Descubra títulos isentos de grandes empresas já pagam em média ipca+ 8,4% ou cdi+ 3%. entenda as razões
Títulos isentos de grandes empresas já rendem IPCA+8,4% — alguns passam de 13%
Rendimento alto, Selic elevada e mais aversão ao risco abriram uma janela rara para debêntures, CRI e CRA
Nos últimos meses, investidores que buscaram papéis isentos de Imposto de Renda encontraram retornos pouco comuns: debêntures incentivadas e certificados de recebíveis negociados no mercado secundário oferecendo prêmios expressivos sobre a inflação e o CDI.
Levantamento do mercado mostra que um conjunto amplo de debêntures incentivadas — 357 títulos de empresas conhecidas — negocia, em média, IPCA + 8,41% ao ano.

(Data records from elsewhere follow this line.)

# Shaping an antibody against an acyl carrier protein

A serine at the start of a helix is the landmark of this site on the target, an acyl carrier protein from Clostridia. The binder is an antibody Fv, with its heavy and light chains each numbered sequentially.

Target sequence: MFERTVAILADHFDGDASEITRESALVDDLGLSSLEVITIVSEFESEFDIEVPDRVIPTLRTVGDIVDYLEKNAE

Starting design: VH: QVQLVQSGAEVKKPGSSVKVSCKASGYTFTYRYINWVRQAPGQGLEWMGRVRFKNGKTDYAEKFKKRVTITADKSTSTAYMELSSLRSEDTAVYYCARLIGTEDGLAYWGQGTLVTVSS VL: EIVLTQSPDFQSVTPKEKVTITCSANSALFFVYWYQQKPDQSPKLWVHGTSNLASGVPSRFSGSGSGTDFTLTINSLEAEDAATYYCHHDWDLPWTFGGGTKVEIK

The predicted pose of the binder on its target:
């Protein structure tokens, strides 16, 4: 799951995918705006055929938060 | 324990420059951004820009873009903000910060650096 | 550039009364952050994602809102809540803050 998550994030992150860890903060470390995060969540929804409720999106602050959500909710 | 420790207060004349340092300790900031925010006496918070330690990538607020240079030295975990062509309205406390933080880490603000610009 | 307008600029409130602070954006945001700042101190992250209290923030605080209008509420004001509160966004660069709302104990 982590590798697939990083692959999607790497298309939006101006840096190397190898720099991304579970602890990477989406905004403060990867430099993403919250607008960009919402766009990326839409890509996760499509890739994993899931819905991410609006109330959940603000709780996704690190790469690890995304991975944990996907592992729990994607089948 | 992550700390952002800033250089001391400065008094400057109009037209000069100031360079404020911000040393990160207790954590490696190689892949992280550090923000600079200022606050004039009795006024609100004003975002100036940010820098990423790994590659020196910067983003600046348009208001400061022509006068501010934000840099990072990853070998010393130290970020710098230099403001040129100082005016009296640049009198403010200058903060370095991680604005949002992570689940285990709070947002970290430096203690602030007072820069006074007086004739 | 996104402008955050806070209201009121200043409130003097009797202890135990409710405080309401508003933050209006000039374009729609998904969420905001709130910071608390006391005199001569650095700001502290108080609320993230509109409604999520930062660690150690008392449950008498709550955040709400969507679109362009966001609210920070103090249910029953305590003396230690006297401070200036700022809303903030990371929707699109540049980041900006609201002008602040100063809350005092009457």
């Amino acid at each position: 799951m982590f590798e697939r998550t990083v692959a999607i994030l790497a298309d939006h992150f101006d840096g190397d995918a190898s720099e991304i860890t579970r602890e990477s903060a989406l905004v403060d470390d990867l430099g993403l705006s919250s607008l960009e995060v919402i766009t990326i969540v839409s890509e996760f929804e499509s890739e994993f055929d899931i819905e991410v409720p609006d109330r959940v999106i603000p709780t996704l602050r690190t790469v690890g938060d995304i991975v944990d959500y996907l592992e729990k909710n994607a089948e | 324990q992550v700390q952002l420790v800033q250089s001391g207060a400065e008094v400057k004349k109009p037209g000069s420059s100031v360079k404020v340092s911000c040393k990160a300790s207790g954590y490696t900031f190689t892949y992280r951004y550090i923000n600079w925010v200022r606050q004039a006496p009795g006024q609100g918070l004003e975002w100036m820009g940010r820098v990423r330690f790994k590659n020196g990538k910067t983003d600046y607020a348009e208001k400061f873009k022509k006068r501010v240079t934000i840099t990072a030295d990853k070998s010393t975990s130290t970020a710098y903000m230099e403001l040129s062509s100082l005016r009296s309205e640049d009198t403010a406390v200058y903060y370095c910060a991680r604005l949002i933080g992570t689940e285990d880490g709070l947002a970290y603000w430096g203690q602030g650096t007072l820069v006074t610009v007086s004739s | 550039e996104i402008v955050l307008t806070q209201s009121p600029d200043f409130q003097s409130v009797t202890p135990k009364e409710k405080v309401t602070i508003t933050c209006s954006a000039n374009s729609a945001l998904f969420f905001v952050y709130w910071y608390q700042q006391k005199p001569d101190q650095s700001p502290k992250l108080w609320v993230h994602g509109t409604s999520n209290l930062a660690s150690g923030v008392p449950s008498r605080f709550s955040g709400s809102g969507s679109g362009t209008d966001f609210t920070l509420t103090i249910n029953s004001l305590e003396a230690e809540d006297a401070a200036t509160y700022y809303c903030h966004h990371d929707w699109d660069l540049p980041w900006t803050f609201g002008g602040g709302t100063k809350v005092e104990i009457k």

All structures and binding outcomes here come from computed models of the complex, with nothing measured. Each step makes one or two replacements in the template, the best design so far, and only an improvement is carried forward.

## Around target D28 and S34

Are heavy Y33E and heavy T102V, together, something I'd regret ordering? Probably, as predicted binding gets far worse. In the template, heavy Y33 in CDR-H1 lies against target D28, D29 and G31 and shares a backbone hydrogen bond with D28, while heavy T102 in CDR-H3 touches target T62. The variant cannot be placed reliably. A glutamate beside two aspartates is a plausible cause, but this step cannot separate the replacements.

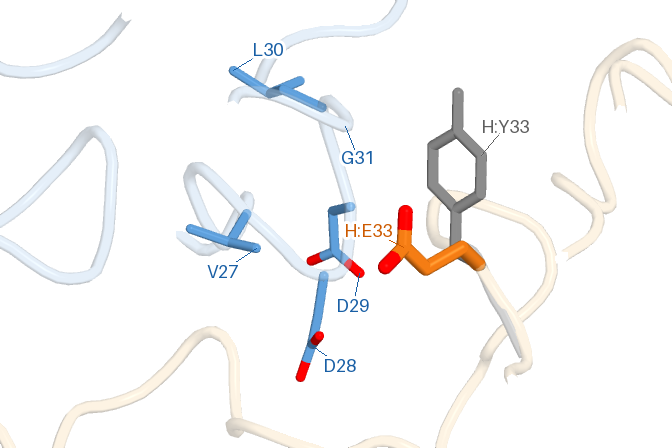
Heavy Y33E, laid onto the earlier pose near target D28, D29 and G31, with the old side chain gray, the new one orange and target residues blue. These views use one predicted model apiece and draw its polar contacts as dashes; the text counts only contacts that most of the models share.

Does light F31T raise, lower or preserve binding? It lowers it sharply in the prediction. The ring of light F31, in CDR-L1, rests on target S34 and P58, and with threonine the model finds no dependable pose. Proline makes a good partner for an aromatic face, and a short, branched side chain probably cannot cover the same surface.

Em outra amostra, 30 papéis atrelados ao CDI apresentam média próxima a CDI + 3%.
Alguns exemplos saltam aos olhos. CRAs ligados à gigante formada por Marfrig e BRF entregam mais de IPCA + 10% em prazos como 2030 e 2031. CRIs da rede Dasa chegam a registrar rendimentos próximos a IPCA + 13,8%, patamar equivalente a cerca de 16% ao ano se comparado a um ativo tributado.
Por que os prêmios estão tão altos e onde eles aparecem
A combinação de uma taxa básica de juros elevada — com o mercado projetando Selic acima dos dois dígitos por mais tempo — junto com desaceleração econômica, empurrou para cima o prêmio exigido pelos investidores. O resultado: spread maior, inclusive em ativos com isenção fiscal.
No mercado secundário há debêntures da V.tal com vencimento em 2035 ofertando perto de IPCA + 10,6% ao ano. Entre títulos atrelados ao CDI, papéis da Cosan aparecem com rendimentos na faixa de CDI + 2,5% a CDI + 2,7% conforme o prazo.
Empresas de saneamento como a Aegea também veem seus papéis negociados com prêmios acima de CDI + 3,8% em alguns vencimentos. E, em valores absolutos, esses níveis superam faixas observadas em momentos mais resilientes do mercado.
Esse movimento não é isolado: reassessments de risco após pedidos de recuperação judicial ou extrajudicial — em casos recentes envolvendo Raízen, GPA, Oncoclínicas, Kora Saúde e o Grupo Toky — tornaram investidores mais seletivos e elevaram o preço do risco para emitentes corporativos.
Para dimensionar, durante a recessão de 2015-2016, títulos semelhantes também negociaram prêmios elevados — na faixa de IPCA + 8% a 9% — mostrando que cenários de incerteza podem criar oportunidades para quem busca rendimento e isenção fiscal.
Comparações rápidas mostram ainda a vantagem fiscal: um título tributado precisaria oferecer IPCA + 12,8% a IPCA + 13,7% para igualar alguns papéis isentos disponíveis hoje, dependendo da alíquota aplicada.
O mercado está mais seletivo e as melhores remunerações surgem em operações de empresas sólidas ou em papéis com garantias específicas. Esse contexto tem chamado atenção de diferentes perfis de investidores e redesenhado a curva de rentabilidade da renda fixa isenta.